**Data listing**
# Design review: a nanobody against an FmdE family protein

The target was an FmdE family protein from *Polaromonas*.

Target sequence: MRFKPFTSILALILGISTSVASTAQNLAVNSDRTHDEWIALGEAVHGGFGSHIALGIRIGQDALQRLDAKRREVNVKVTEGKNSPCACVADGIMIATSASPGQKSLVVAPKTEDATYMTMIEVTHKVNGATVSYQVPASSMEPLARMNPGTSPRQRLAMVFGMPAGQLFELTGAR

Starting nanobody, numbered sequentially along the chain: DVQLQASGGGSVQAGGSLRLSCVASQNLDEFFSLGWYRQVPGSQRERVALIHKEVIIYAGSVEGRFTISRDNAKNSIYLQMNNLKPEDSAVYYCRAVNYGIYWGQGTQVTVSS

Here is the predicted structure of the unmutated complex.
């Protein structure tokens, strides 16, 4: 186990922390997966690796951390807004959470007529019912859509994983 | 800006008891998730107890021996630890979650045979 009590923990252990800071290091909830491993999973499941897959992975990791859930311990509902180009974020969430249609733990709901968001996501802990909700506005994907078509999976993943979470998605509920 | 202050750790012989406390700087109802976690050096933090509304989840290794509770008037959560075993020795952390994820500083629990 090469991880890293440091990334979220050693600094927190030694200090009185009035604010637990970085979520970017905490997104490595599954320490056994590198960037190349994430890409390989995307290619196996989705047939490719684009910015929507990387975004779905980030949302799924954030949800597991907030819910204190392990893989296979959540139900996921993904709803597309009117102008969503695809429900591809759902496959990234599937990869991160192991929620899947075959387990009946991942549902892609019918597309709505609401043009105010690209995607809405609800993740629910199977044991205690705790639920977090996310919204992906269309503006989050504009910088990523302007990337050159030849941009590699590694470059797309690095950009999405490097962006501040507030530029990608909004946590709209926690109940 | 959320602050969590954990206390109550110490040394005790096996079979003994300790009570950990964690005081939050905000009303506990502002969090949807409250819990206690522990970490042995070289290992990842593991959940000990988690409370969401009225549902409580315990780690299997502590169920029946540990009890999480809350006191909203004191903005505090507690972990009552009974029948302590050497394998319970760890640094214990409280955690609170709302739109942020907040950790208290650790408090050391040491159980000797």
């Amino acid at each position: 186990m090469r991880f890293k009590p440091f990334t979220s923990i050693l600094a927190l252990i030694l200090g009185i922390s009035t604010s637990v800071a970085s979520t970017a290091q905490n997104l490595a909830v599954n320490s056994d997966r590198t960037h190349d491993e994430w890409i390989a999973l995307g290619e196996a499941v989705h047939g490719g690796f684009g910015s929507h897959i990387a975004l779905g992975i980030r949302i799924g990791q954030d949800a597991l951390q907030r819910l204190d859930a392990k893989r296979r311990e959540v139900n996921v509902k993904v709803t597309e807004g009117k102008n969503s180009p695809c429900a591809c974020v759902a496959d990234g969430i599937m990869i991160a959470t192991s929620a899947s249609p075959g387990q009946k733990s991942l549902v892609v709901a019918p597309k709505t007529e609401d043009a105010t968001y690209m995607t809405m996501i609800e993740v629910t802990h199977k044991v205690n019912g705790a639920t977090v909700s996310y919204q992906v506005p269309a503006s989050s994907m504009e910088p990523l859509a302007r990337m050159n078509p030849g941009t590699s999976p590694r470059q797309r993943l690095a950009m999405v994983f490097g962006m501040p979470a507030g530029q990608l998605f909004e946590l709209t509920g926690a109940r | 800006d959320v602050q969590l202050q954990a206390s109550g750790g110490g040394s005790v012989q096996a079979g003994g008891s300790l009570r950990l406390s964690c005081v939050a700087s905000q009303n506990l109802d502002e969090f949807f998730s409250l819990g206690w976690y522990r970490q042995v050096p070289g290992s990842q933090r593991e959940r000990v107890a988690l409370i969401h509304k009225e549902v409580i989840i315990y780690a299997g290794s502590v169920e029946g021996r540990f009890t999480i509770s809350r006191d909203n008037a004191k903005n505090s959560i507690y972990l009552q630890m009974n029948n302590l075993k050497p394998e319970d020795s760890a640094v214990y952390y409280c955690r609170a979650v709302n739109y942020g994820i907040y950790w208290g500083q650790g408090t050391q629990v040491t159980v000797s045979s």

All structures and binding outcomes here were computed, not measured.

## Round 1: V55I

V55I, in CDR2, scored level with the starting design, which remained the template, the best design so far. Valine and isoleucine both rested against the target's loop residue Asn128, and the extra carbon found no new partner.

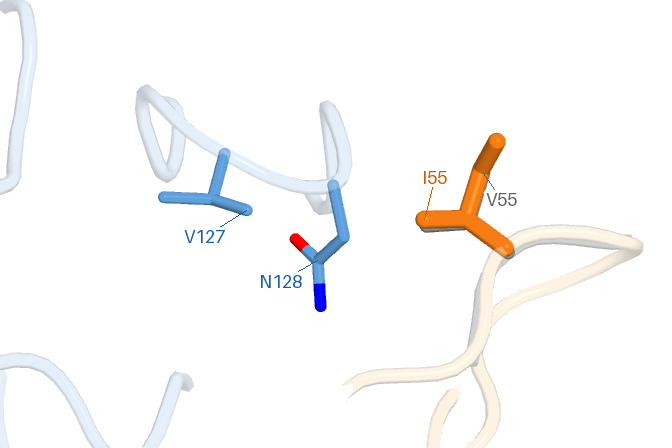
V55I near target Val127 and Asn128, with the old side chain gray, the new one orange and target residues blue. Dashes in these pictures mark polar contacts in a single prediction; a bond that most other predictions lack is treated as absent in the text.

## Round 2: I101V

**Required work**
When a line carries an image, skip the image and repeat everything else above exactly as written.

**Expected answer**
# Design review: a nanobody against an FmdE family protein

The target was an FmdE family protein from *Polaromonas*.

Target sequence: MRFKPFTSILALILGISTSVASTAQNLAVNSDRTHDEWIALGEAVHGGFGSHIALGIRIGQDALQRLDAKRREVNVKVTEGKNSPCACVADGIMIATSASPGQKSLVVAPKTEDATYMTMIEVTHKVNGATVSYQVPASSMEPLARMNPGTSPRQRLAMVFGMPAGQLFELTGAR

Starting nanobody, numbered sequentially along the chain: DVQLQASGGGSVQAGGSLRLSCVASQNLDEFFSLGWYRQVPGSQRERVALIHKEVIIYAGSVEGRFTISRDNAKNSIYLQMNNLKPEDSAVYYCRAVNYGIYWGQGTQVTVSS

Here is the predicted structure of the unmutated complex.
């Protein structure tokens, strides 16, 4: 186990922390997966690796951390807004959470007529019912859509994983 | 800006008891998730107890021996630890979650045979 009590923990252990800071290091909830491993999973499941897959992975990791859930311990509902180009974020969430249609733990709901968001996501802990909700506005994907078509999976993943979470998605509920 | 202050750790012989406390700087109802976690050096933090509304989840290794509770008037959560075993020795952390994820500083629990 090469991880890293440091990334979220050693600094927190030694200090009185009035604010637990970085979520970017905490997104490595599954320490056994590198960037190349994430890409390989995307290619196996989705047939490719684009910015929507990387975004779905980030949302799924954030949800597991907030819910204190392990893989296979959540139900996921993904709803597309009117102008969503695809429900591809759902496959990234599937990869991160192991929620899947075959387990009946991942549902892609019918597309709505609401043009105010690209995607809405609800993740629910199977044991205690705790639920977090996310919204992906269309503006989050504009910088990523302007990337050159030849941009590699590694470059797309690095950009999405490097962006501040507030530029990608909004946590709209926690109940 | 959320602050969590954990206390109550110490040394005790096996079979003994300790009570950990964690005081939050905000009303506990502002969090949807409250819990206690522990970490042995070289290992990842593991959940000990988690409370969401009225549902409580315990780690299997502590169920029946540990009890999480809350006191909203004191903005505090507690972990009552009974029948302590050497394998319970760890640094214990409280955690609170709302739109942020907040950790208290650790408090050391040491159980000797």
């Amino acid at each position: 186990m090469r991880f890293k009590p440091f990334t979220s923990i050693l600094a927190l252990i030694l200090g009185i922390s009035t604010s637990v800071a970085s979520t970017a290091q905490n997104l490595a909830v599954n320490s056994d997966r590198t960037h190349d491993e994430w890409i390989a999973l995307g290619e196996a499941v989705h047939g490719g690796f684009g910015s929507h897959i990387a975004l779905g992975i980030r949302i799924g990791q954030d949800a597991l951390q907030r819910l204190d859930a392990k893989r296979r311990e959540v139900n996921v509902k993904v709803t597309e807004g009117k102008n969503s180009p695809c429900a591809c974020v759902a496959d990234g969430i599937m990869i991160a959470t192991s929620a899947s249609p075959g387990q009946k733990s991942l549902v892609v709901a019918p597309k709505t007529e609401d043009a105010t968001y690209m995607t809405m996501i609800e993740v629910t802990h199977k044991v205690n019912g705790a639920t977090v909700s996310y919204q992906v506005p269309a503006s989050s994907m504009e910088p990523l859509a302007r990337m050159n078509p030849g941009t590699s999976p590694r470059q797309r993943l690095a950009m999405v994983f490097g962006m501040p979470a507030g530029q990608l998605f909004e946590l709209t509920g926690a109940r | 800006d959320v602050q969590l202050q954990a206390s109550g750790g110490g040394s005790v012989q096996a079979g003994g008891s300790l009570r950990l406390s964690c005081v939050a700087s905000q009303n506990l109802d502002e969090f949807f998730s409250l819990g206690w976690y522990r970490q042995v050096p070289g290992s990842q933090r593991e959940r000990v107890a988690l409370i969401h509304k009225e549902v409580i989840i315990y780690a299997g290794s502590v169920e029946g021996r540990f009890t999480i509770s809350r006191d909203n008037a004191k903005n505090s959560i507690y972990l009552q630890m009974n029948n302590l075993k050497p394998e319970d020795s760890a640094v214990y952390y409280c955690r609170a979650v709302n739109y942020g994820i907040y950790w208290g500083q650790g408090t050391q629990v040491t159980v000797s045979s």

All structures and binding outcomes here were computed, not measured.

## Round 1: V55I

V55I, in CDR2, scored level with the starting design, which remained the template, the best design so far. Valine and isoleucine both rested against the target's loop residue Asn128, and the extra carbon found no new partner.

V55I near target Val127 and Asn128, with the old side chain gray, the new one orange and target residues blue. Dashes in these pictures mark polar contacts in a single prediction; a bond that most other predictions lack is treated as absent in the text.

## Round 2: I101V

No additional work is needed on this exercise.